* [DESCRIPTION OF THE TASK]
Copy exactly the lines of the material below, starting with the first and including the line that holds "A lone histidine".

┄┄┄┄┄┄

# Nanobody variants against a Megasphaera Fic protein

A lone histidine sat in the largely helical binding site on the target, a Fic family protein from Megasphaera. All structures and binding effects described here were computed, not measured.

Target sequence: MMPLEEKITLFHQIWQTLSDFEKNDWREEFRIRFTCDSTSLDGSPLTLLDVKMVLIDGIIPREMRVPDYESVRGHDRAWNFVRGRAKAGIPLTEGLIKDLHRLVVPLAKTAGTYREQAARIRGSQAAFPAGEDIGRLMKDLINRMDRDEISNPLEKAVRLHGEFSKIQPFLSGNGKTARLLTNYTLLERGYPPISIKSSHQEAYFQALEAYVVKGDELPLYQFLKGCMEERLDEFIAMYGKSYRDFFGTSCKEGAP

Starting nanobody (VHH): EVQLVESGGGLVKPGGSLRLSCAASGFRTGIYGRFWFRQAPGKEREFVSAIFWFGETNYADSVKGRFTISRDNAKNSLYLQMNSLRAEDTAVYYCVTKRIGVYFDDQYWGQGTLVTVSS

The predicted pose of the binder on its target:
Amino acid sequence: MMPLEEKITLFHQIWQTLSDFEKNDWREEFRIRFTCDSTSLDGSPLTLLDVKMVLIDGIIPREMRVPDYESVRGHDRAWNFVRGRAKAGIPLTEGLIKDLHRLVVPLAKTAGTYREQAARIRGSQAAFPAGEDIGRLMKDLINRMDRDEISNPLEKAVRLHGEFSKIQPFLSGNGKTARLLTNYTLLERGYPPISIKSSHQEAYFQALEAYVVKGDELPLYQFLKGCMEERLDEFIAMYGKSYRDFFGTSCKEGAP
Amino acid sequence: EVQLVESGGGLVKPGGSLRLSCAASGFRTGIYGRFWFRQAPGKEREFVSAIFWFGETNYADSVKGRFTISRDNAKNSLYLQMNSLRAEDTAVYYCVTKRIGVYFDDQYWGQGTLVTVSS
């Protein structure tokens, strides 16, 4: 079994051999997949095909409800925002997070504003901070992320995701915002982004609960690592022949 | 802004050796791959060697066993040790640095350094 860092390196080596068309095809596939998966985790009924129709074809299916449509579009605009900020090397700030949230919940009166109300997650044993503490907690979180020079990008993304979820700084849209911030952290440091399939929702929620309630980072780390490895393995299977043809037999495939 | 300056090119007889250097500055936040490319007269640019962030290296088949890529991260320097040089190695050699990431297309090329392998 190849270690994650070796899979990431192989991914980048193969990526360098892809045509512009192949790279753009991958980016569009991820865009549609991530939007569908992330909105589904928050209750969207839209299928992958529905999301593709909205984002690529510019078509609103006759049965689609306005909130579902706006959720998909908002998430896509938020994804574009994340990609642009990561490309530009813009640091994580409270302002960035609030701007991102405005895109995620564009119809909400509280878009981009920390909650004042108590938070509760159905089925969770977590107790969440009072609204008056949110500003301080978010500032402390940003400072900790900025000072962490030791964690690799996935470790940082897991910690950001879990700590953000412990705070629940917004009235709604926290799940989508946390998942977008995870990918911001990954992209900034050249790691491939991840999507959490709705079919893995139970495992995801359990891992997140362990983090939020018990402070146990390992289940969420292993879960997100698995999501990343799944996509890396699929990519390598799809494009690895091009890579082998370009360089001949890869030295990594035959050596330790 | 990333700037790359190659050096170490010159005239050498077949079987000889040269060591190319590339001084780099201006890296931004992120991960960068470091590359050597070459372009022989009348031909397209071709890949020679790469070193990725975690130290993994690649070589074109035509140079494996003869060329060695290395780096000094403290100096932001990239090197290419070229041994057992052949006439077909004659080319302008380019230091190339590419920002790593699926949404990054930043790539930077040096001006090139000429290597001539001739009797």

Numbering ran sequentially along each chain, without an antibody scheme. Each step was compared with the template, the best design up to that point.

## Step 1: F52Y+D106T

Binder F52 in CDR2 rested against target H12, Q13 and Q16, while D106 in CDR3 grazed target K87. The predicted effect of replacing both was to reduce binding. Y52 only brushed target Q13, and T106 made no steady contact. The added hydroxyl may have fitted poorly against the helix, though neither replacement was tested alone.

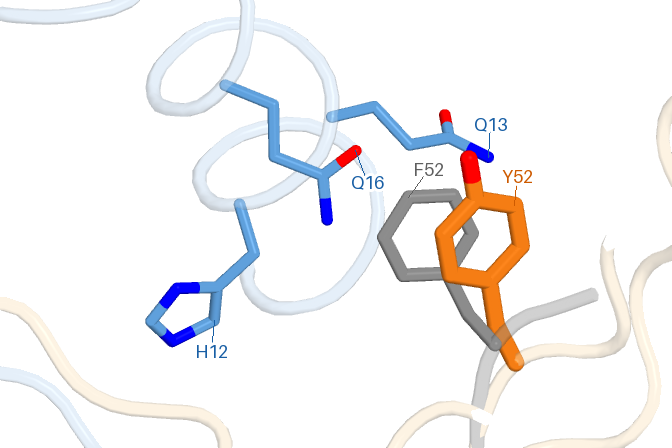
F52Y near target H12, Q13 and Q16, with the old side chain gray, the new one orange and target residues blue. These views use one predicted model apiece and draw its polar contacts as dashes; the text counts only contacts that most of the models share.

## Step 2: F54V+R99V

┄┄┄┄┄┄

* [SOLUTION TO THIS PROBLEM]
# Nanobody variants against a Megasphaera Fic protein

A lone histidine sat in the largely helical binding site on the target, a Fic family protein from Megasphaera. All structures and binding effects described here were computed, not measured.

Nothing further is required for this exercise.